Return each line of the listing that contains the string "binder".

** Opening RECORD EXCERPTS block **

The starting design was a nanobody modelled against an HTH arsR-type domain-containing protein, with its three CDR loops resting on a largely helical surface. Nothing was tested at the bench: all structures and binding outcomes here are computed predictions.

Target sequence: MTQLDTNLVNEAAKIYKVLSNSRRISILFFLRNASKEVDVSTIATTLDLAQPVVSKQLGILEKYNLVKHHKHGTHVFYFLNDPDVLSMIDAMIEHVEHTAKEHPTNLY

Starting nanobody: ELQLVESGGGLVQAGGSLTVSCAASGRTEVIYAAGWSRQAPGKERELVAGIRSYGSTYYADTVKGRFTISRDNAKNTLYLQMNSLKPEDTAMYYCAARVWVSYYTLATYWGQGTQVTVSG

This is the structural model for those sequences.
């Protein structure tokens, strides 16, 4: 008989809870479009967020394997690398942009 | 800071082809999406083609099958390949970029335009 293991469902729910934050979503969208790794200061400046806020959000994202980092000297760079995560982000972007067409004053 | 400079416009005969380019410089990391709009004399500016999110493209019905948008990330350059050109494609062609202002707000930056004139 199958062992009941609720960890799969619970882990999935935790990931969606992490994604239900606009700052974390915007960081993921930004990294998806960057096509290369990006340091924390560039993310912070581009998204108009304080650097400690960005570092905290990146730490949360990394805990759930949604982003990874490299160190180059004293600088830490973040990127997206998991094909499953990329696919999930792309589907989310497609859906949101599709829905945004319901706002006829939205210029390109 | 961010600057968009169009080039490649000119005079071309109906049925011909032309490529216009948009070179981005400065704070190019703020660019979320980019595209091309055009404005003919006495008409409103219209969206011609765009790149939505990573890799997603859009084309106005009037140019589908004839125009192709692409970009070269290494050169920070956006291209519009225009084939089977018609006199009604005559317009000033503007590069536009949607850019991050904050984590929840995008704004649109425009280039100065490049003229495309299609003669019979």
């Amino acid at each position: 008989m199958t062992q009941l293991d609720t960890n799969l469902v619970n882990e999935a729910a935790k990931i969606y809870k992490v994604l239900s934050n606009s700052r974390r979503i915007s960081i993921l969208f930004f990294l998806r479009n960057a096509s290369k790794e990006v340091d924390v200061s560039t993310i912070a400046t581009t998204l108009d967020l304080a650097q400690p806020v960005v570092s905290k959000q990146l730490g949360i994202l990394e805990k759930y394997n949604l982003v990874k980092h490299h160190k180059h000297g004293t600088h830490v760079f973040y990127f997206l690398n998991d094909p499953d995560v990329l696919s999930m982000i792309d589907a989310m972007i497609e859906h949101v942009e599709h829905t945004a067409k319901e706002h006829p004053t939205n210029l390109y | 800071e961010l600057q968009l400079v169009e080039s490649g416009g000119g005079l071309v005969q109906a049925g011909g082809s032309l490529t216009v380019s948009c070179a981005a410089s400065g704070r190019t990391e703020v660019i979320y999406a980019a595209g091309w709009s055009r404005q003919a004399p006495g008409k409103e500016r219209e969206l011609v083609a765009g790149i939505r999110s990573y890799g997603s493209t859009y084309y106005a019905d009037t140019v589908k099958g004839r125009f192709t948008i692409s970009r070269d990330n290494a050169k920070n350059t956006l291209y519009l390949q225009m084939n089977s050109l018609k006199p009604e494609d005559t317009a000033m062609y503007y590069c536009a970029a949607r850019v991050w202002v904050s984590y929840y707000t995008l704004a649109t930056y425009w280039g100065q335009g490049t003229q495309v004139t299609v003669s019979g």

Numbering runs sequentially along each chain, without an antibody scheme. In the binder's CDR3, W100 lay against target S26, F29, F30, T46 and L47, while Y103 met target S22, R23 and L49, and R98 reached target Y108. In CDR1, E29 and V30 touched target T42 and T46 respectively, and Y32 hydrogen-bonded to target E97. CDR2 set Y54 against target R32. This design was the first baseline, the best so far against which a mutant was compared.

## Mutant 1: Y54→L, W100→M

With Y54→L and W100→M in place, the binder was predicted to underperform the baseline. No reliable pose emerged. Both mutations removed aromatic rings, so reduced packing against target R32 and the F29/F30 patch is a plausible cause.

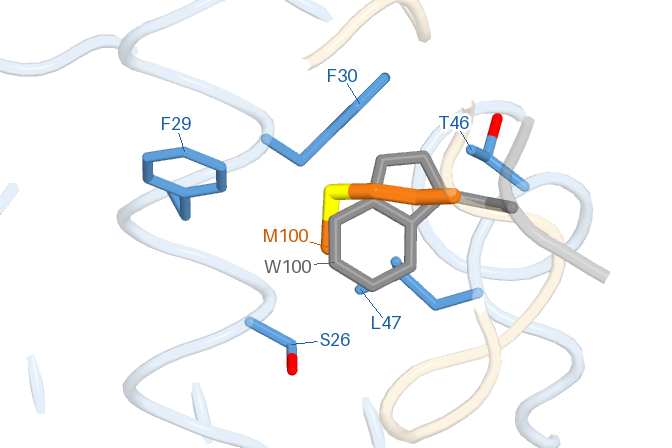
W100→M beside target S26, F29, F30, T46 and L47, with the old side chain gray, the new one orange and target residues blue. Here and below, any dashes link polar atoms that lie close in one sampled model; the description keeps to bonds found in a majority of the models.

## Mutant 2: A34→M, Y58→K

** Closing RECORD EXCERPTS block **

# EXPECTED ANSWER
Numbering runs sequentially along each chain, without an antibody scheme. In the binder's CDR3, W100 lay against target S26, F29, F30, T46 and L47, while Y103 met target S22, R23 and L49, and R98 reached target Y108. In CDR1, E29 and V30 touched target T42 and T46 respectively, and Y32 hydrogen-bonded to target E97. CDR2 set Y54 against target R32. This design was the first baseline, the best so far against which a mutant was compared.
With Y54→L and W100→M in place, the binder was predicted to underperform the baseline. No reliable pose emerged. Both mutations removed aromatic rings, so reduced packing against target R32 and the F29/F30 patch is a plausible cause.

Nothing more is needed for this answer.